Task item: Transcribe, word for word and without additions, each line below from the one containing "The target was" through the one containing "Co-folded model of", both ends included.

The data:
»»
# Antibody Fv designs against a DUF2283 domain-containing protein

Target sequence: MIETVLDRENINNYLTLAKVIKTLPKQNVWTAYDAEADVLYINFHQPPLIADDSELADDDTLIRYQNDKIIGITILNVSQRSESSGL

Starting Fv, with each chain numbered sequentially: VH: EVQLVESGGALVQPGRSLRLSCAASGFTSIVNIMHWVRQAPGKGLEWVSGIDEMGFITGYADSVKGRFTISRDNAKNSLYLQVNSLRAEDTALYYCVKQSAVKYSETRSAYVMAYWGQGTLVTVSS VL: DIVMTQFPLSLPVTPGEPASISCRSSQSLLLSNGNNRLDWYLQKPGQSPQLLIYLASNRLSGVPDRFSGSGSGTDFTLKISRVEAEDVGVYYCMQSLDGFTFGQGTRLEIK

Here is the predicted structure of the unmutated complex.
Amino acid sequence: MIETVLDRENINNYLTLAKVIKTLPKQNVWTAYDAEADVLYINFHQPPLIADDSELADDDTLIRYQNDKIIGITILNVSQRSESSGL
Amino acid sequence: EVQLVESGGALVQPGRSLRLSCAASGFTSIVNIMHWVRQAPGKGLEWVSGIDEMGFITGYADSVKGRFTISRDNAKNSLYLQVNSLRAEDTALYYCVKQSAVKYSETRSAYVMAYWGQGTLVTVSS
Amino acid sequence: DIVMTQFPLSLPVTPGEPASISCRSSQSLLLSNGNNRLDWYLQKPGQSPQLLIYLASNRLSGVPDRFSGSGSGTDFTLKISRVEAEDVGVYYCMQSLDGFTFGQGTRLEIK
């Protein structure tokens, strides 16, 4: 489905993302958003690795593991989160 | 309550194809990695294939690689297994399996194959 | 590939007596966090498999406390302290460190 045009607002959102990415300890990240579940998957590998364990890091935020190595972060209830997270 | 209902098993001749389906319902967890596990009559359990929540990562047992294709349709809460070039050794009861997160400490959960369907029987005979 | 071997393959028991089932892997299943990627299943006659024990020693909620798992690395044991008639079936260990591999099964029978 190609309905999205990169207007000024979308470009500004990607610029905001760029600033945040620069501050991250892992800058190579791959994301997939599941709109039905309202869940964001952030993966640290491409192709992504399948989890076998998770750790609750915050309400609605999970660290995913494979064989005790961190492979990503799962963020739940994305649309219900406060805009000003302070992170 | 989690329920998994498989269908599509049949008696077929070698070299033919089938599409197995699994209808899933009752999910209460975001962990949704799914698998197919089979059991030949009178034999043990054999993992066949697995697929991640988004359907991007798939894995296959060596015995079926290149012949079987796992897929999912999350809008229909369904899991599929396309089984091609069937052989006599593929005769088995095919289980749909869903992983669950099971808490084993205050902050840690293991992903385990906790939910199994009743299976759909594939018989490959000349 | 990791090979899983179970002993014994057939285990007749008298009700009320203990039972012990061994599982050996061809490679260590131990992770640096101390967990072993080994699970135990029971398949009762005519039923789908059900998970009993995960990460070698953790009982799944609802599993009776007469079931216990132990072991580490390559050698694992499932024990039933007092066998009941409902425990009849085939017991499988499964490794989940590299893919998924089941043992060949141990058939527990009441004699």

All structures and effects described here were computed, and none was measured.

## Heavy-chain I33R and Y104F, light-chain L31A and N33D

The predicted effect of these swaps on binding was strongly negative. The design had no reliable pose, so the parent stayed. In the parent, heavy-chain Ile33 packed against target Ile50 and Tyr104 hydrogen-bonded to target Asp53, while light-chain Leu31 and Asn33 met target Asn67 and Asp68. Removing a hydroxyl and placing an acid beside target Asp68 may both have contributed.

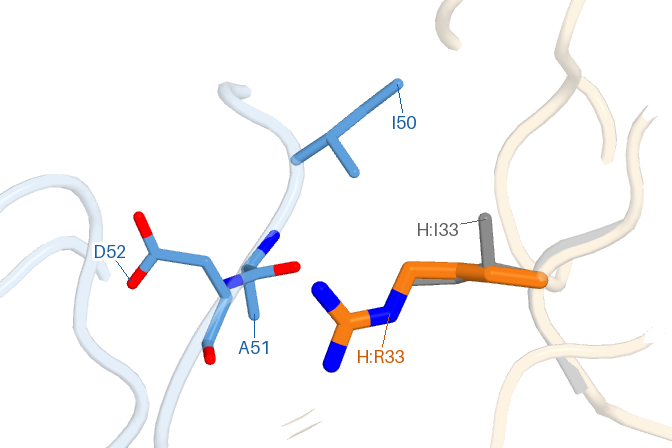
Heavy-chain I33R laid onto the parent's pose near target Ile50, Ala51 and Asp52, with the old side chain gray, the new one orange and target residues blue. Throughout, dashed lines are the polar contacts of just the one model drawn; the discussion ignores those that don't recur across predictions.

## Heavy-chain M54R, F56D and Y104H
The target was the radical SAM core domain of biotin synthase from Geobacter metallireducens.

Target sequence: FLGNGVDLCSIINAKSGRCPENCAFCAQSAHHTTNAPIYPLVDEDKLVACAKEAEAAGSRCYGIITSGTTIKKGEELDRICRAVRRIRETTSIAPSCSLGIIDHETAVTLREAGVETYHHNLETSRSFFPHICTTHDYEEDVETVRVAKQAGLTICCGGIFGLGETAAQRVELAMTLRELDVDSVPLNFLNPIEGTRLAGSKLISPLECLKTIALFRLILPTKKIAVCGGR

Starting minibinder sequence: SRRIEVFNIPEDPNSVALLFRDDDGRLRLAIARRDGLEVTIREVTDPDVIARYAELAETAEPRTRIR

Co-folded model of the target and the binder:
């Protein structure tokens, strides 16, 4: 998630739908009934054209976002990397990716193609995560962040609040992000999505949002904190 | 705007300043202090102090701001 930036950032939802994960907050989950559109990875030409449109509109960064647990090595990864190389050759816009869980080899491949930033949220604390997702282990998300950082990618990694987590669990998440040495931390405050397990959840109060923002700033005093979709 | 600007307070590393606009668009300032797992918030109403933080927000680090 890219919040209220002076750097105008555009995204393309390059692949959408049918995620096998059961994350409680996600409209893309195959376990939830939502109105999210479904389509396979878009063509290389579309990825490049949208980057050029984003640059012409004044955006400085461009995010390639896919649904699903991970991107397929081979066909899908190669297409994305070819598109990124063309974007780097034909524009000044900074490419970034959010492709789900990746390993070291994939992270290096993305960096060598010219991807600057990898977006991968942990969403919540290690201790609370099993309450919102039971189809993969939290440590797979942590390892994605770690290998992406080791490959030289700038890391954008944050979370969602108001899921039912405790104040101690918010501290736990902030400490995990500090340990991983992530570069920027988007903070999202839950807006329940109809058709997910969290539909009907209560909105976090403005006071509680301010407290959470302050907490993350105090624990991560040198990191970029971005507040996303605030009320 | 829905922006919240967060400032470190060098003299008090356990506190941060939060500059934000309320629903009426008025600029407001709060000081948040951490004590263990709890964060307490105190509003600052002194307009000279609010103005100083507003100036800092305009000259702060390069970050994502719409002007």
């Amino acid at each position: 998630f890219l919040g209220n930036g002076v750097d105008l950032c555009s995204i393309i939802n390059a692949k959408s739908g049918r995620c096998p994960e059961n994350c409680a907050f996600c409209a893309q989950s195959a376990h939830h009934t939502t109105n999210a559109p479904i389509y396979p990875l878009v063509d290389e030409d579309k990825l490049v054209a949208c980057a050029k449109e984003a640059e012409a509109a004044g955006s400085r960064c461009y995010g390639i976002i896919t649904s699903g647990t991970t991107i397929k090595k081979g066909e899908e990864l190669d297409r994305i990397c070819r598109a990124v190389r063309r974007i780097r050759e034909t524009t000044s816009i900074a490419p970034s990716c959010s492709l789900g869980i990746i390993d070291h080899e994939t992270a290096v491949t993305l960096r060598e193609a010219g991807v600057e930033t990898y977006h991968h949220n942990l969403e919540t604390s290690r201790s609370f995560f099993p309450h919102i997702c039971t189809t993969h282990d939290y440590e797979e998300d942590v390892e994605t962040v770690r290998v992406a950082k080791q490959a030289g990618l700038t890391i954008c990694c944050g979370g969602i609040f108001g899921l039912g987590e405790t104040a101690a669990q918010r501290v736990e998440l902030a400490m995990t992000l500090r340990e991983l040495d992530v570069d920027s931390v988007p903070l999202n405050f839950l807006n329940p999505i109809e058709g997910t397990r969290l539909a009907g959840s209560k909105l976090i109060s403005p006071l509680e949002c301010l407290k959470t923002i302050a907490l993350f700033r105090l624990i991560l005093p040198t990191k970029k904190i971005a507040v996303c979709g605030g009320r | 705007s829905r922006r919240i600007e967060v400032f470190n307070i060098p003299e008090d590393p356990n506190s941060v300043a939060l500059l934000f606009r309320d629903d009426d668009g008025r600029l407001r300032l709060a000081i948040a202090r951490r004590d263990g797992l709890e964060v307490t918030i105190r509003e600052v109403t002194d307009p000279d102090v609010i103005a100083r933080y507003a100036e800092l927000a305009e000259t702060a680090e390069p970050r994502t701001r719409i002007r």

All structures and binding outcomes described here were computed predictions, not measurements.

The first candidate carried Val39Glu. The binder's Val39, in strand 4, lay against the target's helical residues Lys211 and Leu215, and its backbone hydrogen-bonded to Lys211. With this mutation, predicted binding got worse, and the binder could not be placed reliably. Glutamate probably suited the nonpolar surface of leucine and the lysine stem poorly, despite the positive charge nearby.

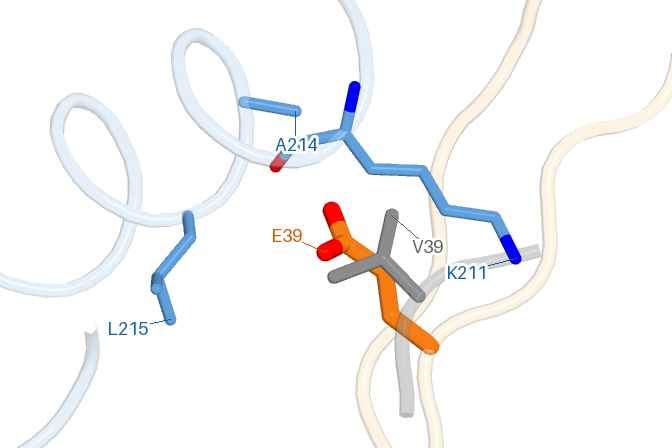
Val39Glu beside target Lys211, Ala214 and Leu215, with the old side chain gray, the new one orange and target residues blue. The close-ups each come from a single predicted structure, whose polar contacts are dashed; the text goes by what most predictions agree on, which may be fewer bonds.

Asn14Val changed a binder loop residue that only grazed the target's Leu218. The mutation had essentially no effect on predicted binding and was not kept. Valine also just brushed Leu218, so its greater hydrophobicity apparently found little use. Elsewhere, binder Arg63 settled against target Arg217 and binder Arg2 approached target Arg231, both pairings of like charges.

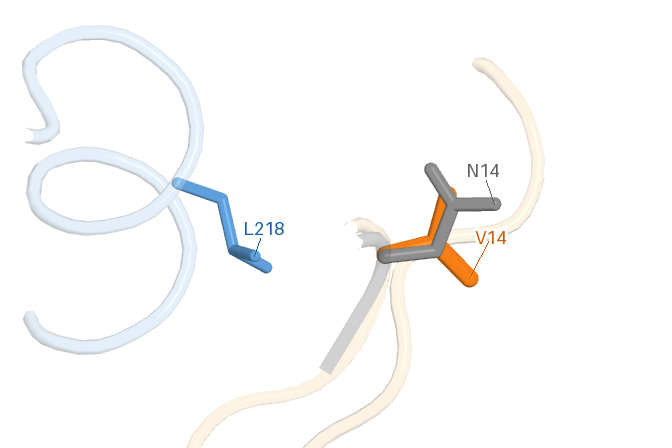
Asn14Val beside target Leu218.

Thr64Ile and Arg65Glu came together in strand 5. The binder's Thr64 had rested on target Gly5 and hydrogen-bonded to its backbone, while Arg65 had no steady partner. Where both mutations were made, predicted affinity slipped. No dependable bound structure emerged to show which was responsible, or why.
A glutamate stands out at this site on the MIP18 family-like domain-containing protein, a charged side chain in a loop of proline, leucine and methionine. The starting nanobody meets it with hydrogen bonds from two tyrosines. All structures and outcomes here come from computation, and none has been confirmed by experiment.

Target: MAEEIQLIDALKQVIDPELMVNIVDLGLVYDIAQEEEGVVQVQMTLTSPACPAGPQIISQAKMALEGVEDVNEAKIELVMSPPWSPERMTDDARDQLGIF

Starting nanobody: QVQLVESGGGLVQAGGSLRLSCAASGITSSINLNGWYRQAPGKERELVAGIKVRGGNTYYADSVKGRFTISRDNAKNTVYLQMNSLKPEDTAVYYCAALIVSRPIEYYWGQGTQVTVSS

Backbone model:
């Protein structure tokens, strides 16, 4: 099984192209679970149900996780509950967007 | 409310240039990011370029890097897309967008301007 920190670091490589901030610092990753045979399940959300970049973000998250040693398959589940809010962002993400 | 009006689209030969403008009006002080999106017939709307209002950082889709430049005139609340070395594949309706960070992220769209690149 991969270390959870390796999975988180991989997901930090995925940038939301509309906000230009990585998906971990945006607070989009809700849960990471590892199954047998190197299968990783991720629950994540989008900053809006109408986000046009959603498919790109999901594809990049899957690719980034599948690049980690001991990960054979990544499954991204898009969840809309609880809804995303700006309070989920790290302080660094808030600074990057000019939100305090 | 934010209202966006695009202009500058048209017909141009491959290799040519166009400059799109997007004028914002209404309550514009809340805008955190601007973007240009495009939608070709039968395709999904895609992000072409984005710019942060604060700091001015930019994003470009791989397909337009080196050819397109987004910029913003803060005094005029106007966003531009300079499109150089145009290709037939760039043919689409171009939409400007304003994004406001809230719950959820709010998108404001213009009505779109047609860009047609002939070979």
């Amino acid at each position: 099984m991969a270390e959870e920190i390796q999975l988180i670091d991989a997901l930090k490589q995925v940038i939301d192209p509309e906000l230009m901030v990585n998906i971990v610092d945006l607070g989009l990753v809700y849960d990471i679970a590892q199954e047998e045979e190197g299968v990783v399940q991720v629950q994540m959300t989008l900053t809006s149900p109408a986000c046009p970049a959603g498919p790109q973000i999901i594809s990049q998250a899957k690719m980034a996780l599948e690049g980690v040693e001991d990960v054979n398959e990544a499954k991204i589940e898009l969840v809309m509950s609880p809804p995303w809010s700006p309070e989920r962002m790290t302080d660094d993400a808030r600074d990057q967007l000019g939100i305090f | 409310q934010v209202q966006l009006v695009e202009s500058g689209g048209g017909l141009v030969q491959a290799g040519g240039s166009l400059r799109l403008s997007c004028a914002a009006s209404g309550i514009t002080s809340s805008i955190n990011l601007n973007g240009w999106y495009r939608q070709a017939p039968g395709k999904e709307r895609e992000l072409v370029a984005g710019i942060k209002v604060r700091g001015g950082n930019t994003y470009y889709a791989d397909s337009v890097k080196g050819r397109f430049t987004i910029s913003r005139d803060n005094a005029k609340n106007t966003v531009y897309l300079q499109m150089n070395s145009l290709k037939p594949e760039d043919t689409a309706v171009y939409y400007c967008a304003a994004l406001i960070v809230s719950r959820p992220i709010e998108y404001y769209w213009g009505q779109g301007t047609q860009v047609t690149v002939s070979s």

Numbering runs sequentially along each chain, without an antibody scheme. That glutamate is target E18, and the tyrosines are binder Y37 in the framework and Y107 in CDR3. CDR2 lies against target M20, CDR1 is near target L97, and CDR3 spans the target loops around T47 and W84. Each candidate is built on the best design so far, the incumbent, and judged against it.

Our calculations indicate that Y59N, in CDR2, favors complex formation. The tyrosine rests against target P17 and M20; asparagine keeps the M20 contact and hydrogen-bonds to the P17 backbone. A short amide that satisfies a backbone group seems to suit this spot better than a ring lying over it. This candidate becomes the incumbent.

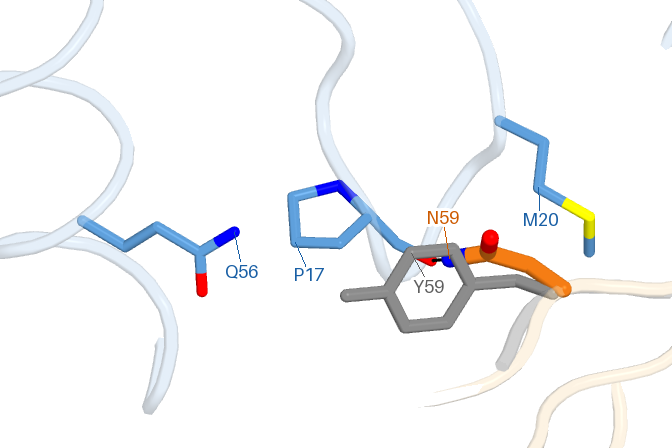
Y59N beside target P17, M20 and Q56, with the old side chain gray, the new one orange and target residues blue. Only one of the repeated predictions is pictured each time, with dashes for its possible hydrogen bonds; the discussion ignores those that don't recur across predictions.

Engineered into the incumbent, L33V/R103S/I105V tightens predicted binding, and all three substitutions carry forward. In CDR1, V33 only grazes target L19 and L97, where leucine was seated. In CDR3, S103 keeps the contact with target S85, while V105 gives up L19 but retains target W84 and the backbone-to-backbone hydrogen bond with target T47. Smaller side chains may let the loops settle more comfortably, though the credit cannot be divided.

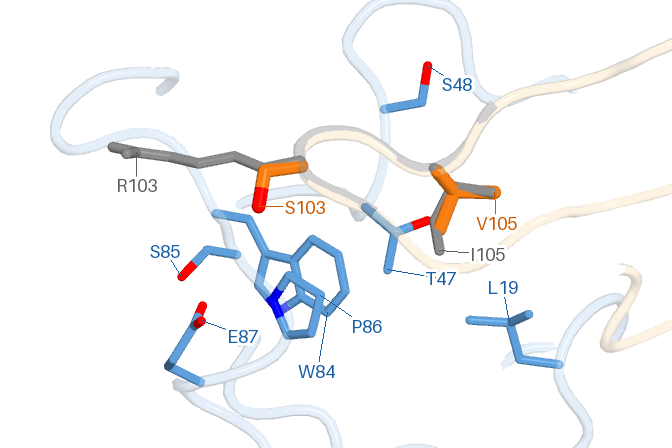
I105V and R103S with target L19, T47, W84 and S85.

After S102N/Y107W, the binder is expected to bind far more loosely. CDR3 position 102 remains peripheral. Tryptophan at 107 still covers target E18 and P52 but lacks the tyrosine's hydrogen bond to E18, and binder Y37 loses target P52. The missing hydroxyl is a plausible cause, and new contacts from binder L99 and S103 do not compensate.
««
Finished task:
The target was the radical SAM core domain of biotin synthase from Geobacter metallireducens.

Target sequence: FLGNGVDLCSIINAKSGRCPENCAFCAQSAHHTTNAPIYPLVDEDKLVACAKEAEAAGSRCYGIITSGTTIKKGEELDRICRAVRRIRETTSIAPSCSLGIIDHETAVTLREAGVETYHHNLETSRSFFPHICTTHDYEEDVETVRVAKQAGLTICCGGIFGLGETAAQRVELAMTLRELDVDSVPLNFLNPIEGTRLAGSKLISPLECLKTIALFRLILPTKKIAVCGGR

Starting minibinder sequence: SRRIEVFNIPEDPNSVALLFRDDDGRLRLAIARRDGLEVTIREVTDPDVIARYAELAETAEPRTRIR

Co-folded model of the target and the binder:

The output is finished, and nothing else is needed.